After he's through dealing with the hairy situation, if he can, Matt still has the home front to take care of.
Production Values
“” (2023) is the third remake of Spain's 2015 “El Desconocido” (Retribution) after Germany's “Don't. Get. Out!” (2018) and South Korea's “Hard Hit” (2021). It was directed by Nimród Antal. It was written by Alberto Marini and Christopher Salmanpour. It stars Liam Neeson, Noma Dumezweni and Matthew Modine. Neeson fits like a glove an age-appropriate role. Modine has a good grip on his villain role, making good use of what screen time he's allotted. Dumezweni plays Angela Brickmann, a self-possessed and competent black woman, the top dawg in Europol the agency of jurisdiction. As such she twists the tension tighter when it becomes evident that her looser Afro time sense prevents her from getting her head around the true villain's tight timing in a country—Germany—where “the trains all run on time.” Everybody already thinks Matt is the culprit, and now this!

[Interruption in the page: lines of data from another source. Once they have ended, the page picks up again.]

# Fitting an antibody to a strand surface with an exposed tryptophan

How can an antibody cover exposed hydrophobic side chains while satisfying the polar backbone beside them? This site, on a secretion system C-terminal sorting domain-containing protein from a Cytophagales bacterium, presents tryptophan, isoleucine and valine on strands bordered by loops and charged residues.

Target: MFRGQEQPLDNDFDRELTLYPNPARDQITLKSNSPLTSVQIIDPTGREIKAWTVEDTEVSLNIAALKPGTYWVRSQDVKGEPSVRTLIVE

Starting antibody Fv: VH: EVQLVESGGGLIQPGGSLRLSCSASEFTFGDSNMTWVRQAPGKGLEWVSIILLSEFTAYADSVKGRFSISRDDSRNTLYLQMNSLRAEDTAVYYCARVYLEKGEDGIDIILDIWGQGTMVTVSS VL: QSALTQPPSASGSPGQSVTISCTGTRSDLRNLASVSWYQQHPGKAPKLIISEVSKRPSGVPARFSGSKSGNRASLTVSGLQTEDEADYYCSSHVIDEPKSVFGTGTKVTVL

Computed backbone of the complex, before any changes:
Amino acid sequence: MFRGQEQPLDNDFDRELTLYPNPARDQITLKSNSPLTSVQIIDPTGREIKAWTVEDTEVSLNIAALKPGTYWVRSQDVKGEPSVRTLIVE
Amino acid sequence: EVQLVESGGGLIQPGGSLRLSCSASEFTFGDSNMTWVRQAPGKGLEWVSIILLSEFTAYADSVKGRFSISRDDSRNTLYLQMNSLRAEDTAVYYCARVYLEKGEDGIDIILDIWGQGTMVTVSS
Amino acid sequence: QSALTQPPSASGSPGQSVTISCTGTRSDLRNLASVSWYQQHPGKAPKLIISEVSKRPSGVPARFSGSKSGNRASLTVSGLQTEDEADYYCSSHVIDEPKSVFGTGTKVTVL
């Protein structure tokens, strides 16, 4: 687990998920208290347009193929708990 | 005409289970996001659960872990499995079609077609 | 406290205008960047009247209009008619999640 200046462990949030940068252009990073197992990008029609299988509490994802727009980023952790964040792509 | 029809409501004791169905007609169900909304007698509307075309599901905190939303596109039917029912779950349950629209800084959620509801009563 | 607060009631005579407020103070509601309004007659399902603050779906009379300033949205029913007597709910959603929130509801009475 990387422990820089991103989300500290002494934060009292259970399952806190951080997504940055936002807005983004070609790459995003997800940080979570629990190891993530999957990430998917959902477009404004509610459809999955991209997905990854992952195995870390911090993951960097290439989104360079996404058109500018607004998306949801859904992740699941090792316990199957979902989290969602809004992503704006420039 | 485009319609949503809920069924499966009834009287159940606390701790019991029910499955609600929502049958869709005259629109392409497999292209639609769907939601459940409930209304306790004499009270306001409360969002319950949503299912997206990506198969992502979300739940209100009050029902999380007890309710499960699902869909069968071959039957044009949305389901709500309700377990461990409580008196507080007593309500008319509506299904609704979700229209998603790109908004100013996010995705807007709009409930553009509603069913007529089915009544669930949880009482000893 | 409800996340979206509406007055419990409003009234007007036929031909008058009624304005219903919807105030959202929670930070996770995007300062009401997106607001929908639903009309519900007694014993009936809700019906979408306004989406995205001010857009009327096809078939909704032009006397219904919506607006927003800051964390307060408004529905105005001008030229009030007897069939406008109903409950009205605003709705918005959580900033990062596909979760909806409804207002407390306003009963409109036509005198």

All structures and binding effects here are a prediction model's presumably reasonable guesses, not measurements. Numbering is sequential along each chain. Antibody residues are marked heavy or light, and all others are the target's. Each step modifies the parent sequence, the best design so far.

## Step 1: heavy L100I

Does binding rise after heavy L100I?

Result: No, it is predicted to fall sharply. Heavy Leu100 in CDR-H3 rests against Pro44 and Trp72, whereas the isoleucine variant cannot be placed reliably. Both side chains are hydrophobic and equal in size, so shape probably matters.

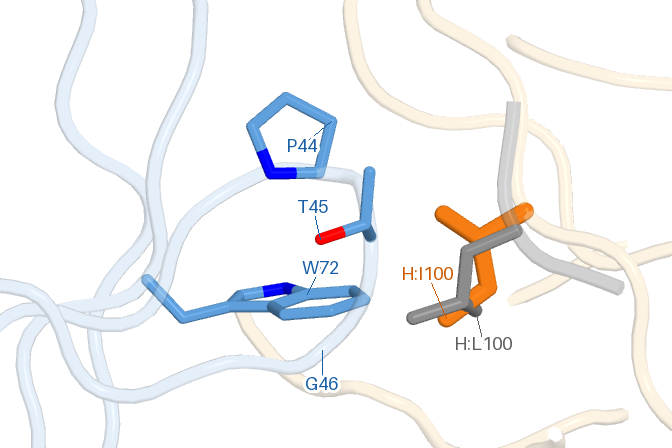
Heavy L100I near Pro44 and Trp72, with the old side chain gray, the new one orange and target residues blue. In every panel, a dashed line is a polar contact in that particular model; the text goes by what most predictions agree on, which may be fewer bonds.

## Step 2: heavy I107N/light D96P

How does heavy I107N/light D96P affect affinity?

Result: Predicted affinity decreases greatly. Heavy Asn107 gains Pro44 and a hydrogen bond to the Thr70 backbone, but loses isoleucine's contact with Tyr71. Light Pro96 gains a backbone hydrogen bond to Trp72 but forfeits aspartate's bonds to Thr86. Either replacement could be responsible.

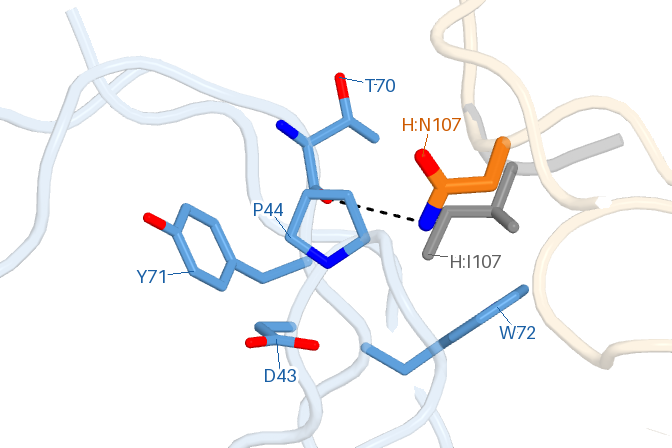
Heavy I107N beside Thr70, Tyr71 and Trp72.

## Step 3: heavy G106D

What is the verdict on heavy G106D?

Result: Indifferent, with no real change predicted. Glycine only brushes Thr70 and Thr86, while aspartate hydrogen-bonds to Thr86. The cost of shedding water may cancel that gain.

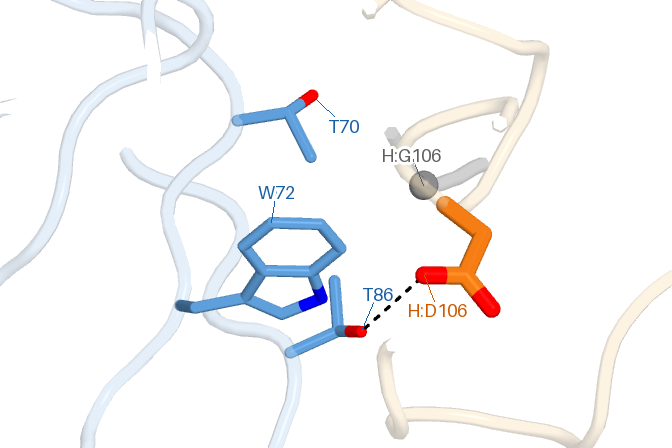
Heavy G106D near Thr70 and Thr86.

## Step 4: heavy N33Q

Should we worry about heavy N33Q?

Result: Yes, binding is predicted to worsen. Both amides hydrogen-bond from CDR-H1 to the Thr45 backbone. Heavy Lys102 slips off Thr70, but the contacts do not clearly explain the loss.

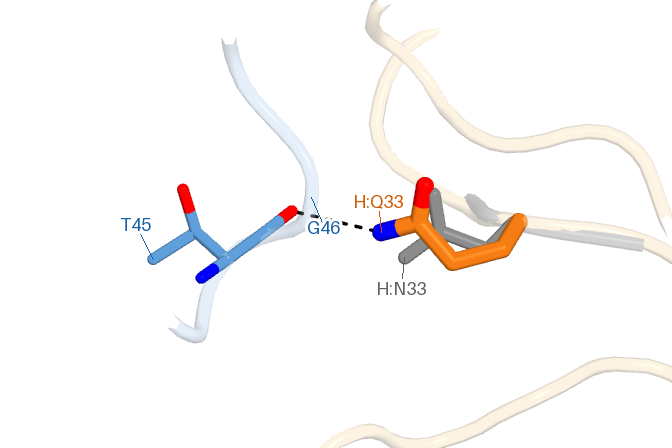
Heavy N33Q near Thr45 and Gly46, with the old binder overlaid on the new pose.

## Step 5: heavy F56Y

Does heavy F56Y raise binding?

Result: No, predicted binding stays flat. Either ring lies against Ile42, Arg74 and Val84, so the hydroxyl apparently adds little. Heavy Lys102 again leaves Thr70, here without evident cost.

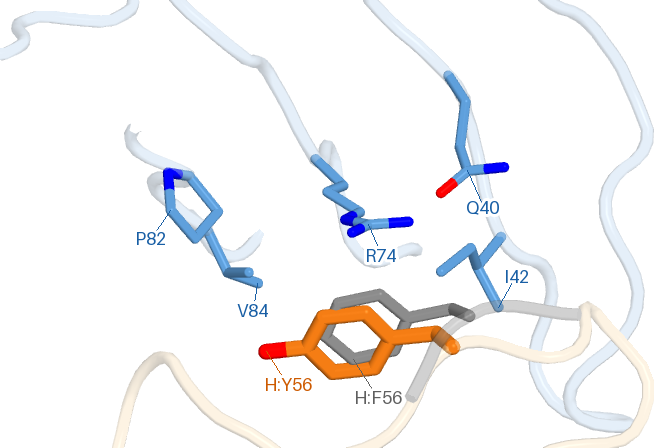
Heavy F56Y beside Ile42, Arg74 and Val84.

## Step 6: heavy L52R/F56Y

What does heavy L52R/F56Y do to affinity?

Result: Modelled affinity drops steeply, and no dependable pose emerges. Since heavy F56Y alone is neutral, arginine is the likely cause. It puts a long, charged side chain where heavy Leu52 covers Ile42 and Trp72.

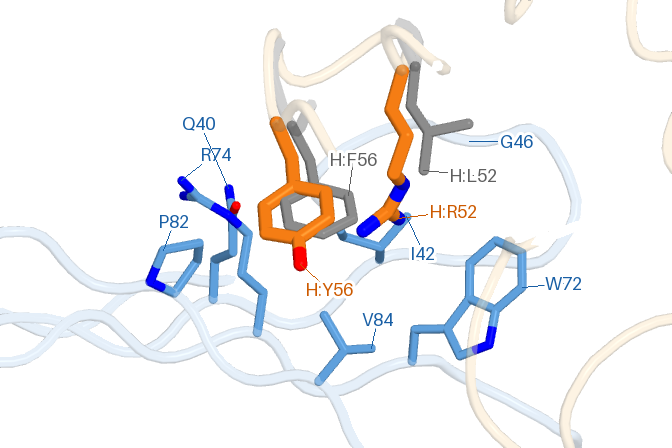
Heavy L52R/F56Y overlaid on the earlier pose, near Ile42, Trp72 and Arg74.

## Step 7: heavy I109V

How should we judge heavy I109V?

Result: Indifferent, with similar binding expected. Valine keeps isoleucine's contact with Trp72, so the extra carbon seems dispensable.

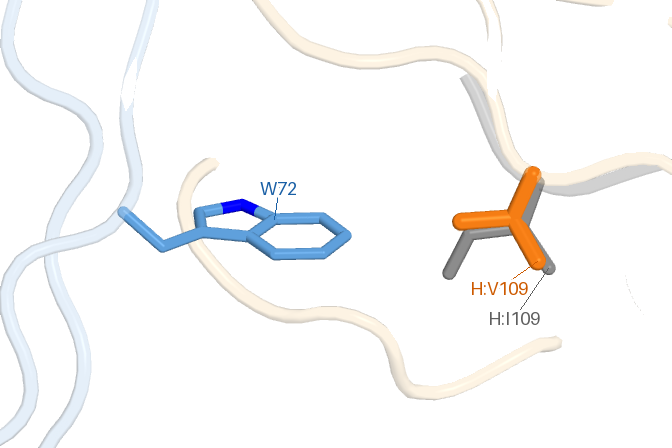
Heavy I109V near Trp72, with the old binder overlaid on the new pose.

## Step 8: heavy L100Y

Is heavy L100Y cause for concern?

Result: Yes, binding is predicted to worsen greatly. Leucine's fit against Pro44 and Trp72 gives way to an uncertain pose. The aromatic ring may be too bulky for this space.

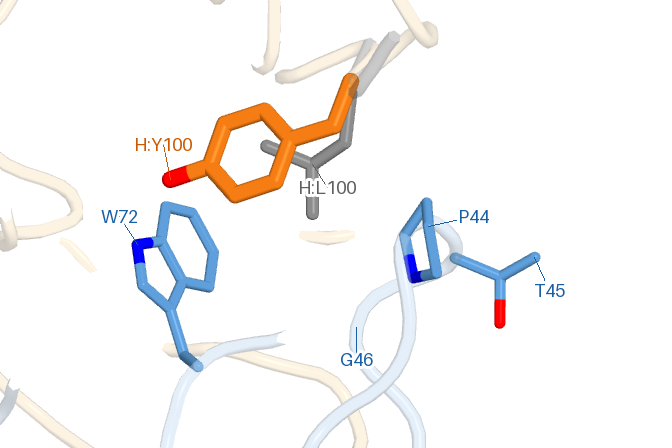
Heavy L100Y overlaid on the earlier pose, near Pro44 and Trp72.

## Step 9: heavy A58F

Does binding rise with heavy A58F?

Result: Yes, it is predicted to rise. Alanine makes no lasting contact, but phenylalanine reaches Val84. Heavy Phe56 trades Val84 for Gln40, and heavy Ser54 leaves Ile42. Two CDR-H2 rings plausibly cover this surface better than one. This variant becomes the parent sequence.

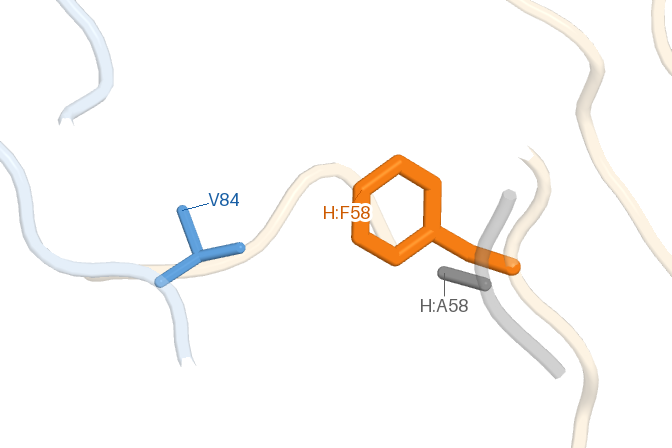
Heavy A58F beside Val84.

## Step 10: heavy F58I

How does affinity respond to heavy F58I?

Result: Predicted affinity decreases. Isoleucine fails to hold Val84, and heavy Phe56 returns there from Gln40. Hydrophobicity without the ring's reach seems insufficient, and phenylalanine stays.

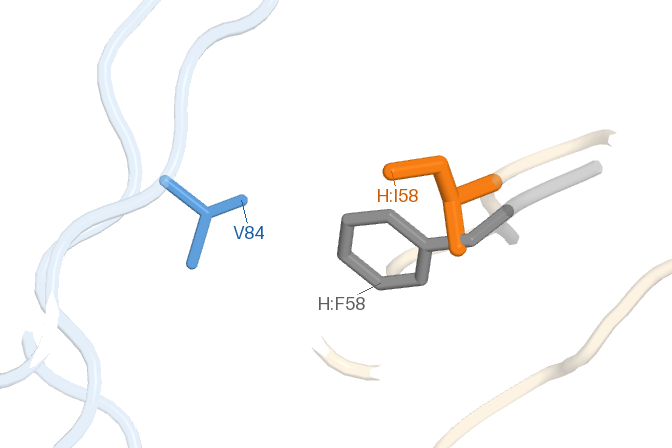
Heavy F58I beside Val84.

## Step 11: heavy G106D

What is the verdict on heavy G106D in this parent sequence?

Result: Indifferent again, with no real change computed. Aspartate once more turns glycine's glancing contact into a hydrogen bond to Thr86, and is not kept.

She's not going to be expending precious agency resources looking for some other mad bomber when they've already got him. Being a mother, rather, she'll go home and look after her pickaninnies. It's reminiscent of Anderson's “peculiarly American notion, always being indirectly repeated in newspapers, magazines and books. Back of it was an insane, wishy-washy philosophy of life. ‘All things work together for good. God's in his heaven, all's right with the world. All men are created free and equal.’ ¶“What an ungodly lot of meaningless sayings drummed into the ears of men and women trying to live their lives!” (208-9). The movie versions from the other countries will undoubtedly employ different casting types.

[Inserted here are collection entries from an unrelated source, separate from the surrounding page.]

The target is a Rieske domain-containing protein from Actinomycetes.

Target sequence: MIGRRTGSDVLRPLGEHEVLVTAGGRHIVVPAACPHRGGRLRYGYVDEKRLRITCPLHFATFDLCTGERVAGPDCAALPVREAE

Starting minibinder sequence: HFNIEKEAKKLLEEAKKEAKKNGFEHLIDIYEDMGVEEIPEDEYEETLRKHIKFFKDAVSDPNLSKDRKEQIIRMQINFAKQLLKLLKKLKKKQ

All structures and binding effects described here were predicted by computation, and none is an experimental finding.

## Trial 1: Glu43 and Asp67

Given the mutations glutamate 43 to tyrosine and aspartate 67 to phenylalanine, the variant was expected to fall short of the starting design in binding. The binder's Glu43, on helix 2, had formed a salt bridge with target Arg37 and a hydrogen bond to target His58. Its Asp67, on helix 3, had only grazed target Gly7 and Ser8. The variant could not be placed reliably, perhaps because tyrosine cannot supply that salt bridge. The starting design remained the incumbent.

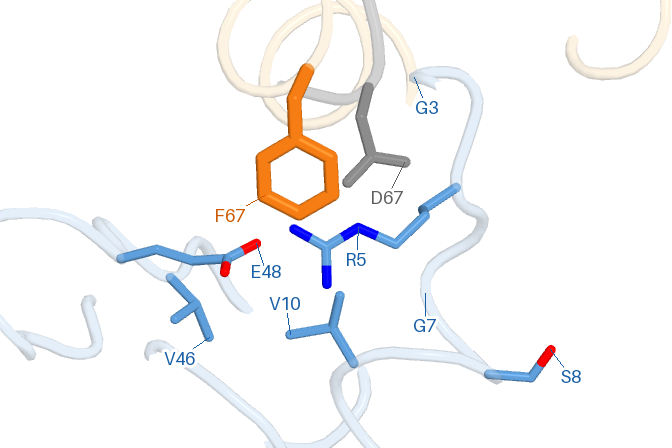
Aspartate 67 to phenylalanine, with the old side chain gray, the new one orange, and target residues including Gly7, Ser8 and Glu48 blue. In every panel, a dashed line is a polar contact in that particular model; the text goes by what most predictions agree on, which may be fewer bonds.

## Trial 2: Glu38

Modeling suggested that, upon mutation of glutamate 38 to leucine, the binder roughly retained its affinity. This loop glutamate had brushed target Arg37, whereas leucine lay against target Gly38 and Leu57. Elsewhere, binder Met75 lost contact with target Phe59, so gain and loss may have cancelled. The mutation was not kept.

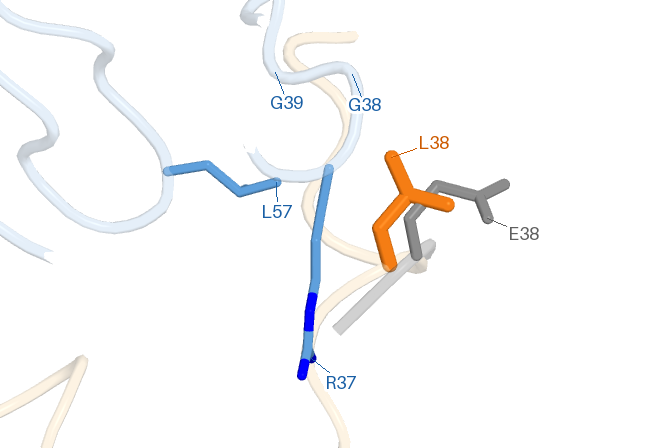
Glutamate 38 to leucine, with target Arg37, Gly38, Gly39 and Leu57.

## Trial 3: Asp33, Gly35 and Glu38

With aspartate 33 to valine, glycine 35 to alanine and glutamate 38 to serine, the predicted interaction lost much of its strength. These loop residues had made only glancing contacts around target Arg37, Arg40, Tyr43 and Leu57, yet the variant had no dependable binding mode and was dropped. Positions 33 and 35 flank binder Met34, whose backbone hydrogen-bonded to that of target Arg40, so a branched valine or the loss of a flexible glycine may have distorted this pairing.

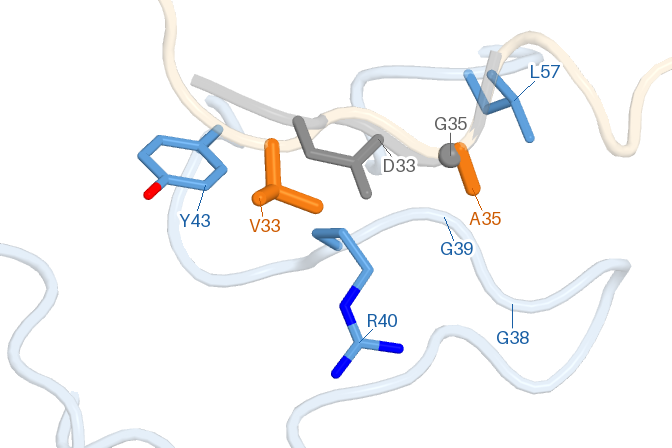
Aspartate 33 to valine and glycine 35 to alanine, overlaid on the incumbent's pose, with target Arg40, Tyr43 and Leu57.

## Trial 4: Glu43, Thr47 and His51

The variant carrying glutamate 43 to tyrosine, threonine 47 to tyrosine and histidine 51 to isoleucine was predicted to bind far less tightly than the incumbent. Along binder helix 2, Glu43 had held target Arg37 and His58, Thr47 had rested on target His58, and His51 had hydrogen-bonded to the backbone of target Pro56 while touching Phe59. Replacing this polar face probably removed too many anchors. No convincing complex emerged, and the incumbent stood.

MPAA rated it R for some language and violence. The background score deserves special mention. Flavio Labiano had sharp camera work. Steven Mirkovich's editing was tight and on the ball. The plot unfortunately had more holes in it than Swiss cheese; could have used consultants aplenty. It was filmed on location in Mitte, Berlin, Germany. Runtime is 1½ hours.
Review Conclusion w/a Christian's Recommendation
If you like Neeson action flicks, this one is not past age. That guy never quits. He's got family troubles here due to his neglect, but he has a nice change of heart and his wife & kids respond. It's worth the short viewing time.
Movie Ratings
Action factor: Well done action flick. Suitability For Children: Not Suitable for Children of Any Age. Special effects: Average special effects. Video Occasion: Fit For a Friday Evening. Suspense: Keeps you on the edge of your seat. Overall movie rating: Three and a half stars out of five.
Works Cited
Scripture was quoted from the King James Version of 1611, rev. 1769. Software.
Anderson, Sherwood. Many Marriages. University of Oregon, English Department, circa 1923. Print.
Rogers, Kenny. Songwriter Don Schlitz. “The Gambler.” Lyrics © Sony/ATV Music Pub. LLC. Web.